Description of the task -> Please find how many lines of the data contain the string "overlaid", and respond with that number only.

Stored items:
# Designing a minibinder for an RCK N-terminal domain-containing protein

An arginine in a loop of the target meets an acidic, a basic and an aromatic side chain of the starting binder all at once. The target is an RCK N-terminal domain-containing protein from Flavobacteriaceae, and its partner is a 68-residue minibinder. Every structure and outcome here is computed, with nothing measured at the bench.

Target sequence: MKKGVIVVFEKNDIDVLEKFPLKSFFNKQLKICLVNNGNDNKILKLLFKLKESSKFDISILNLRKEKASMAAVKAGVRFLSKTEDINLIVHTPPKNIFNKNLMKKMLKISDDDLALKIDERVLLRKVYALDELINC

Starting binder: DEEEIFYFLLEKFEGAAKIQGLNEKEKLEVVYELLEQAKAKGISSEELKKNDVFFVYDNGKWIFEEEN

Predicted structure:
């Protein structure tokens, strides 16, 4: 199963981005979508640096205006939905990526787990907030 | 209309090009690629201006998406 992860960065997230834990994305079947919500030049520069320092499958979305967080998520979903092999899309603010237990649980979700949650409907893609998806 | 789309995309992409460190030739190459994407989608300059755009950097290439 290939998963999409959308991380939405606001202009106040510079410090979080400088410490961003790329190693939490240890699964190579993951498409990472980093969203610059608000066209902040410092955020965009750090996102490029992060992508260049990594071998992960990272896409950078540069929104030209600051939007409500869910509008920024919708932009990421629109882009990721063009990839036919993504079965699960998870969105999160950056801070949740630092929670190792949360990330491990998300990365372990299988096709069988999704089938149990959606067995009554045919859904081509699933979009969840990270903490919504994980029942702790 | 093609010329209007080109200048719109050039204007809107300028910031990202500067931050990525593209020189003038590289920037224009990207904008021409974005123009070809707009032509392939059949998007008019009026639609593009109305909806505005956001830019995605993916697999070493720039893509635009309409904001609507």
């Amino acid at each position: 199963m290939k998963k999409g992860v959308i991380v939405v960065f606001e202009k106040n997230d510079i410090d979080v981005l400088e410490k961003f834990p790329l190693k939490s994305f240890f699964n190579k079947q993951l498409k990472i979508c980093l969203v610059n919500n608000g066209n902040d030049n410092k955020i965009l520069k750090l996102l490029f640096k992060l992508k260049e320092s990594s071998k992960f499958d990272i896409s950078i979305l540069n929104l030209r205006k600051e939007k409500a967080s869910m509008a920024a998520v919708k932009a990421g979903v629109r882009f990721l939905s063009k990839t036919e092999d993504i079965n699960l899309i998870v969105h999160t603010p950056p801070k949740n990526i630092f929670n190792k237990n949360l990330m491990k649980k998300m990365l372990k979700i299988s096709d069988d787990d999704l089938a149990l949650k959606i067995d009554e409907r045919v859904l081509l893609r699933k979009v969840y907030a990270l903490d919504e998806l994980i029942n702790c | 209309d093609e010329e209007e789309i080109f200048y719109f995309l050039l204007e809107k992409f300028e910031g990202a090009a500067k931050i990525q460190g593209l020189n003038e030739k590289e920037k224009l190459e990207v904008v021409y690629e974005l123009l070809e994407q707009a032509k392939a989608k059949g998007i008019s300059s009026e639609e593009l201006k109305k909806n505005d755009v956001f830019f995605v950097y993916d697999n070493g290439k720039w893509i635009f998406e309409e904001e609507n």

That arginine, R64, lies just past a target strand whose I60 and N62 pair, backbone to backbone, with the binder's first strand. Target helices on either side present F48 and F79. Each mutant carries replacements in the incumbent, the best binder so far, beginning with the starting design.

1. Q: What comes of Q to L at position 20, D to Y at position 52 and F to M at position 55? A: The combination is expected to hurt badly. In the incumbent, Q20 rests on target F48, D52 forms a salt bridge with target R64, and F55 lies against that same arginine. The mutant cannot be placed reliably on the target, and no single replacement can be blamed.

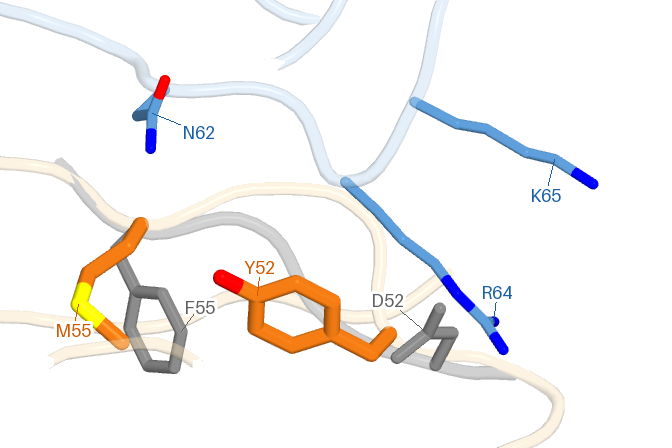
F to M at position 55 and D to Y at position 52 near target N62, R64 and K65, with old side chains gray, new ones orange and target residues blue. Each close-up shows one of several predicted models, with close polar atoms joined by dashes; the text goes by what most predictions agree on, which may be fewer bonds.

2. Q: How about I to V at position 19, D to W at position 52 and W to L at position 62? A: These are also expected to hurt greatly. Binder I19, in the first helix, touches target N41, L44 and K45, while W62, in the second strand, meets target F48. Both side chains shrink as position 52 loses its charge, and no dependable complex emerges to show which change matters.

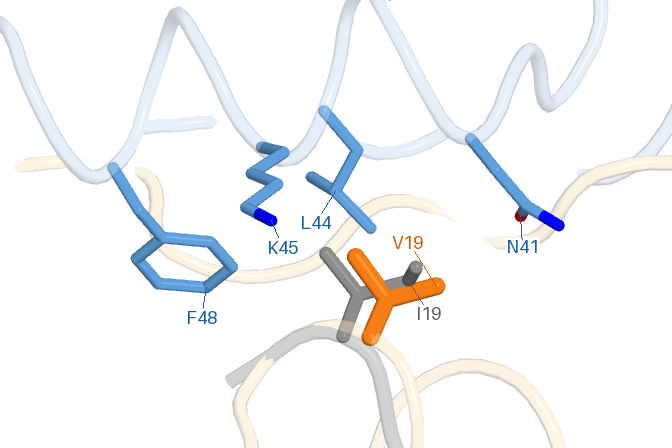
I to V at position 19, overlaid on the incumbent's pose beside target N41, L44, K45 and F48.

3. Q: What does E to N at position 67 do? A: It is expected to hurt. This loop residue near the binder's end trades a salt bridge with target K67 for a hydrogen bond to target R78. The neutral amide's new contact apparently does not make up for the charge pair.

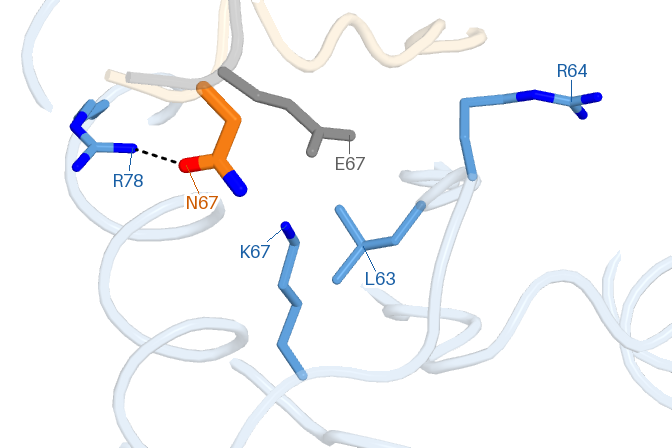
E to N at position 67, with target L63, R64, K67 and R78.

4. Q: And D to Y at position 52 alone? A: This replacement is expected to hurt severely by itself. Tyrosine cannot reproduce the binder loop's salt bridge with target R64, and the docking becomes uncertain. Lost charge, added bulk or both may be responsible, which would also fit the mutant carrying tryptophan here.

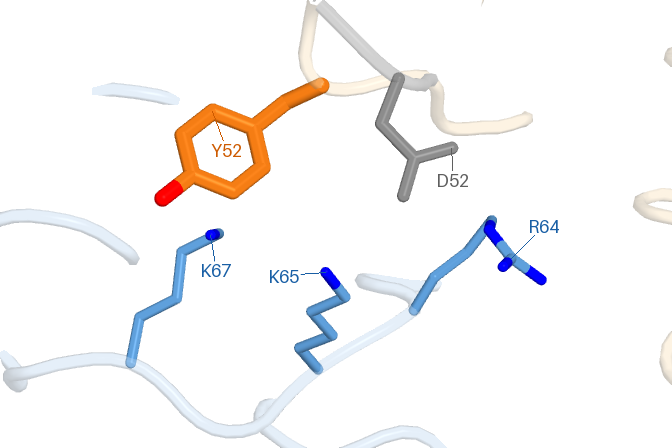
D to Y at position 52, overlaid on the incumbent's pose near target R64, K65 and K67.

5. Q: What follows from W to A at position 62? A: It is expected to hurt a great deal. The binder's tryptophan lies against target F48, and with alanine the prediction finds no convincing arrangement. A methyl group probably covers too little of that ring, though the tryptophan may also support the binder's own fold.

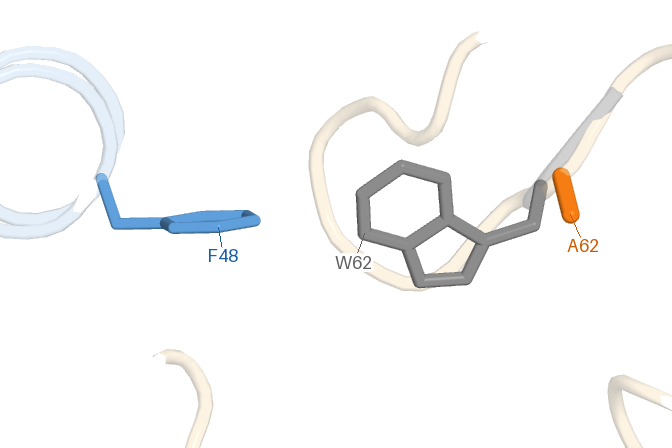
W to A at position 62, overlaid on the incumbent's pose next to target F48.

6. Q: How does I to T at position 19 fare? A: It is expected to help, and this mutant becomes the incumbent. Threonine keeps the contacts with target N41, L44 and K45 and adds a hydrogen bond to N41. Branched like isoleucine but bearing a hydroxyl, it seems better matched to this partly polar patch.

Exercise result -> 3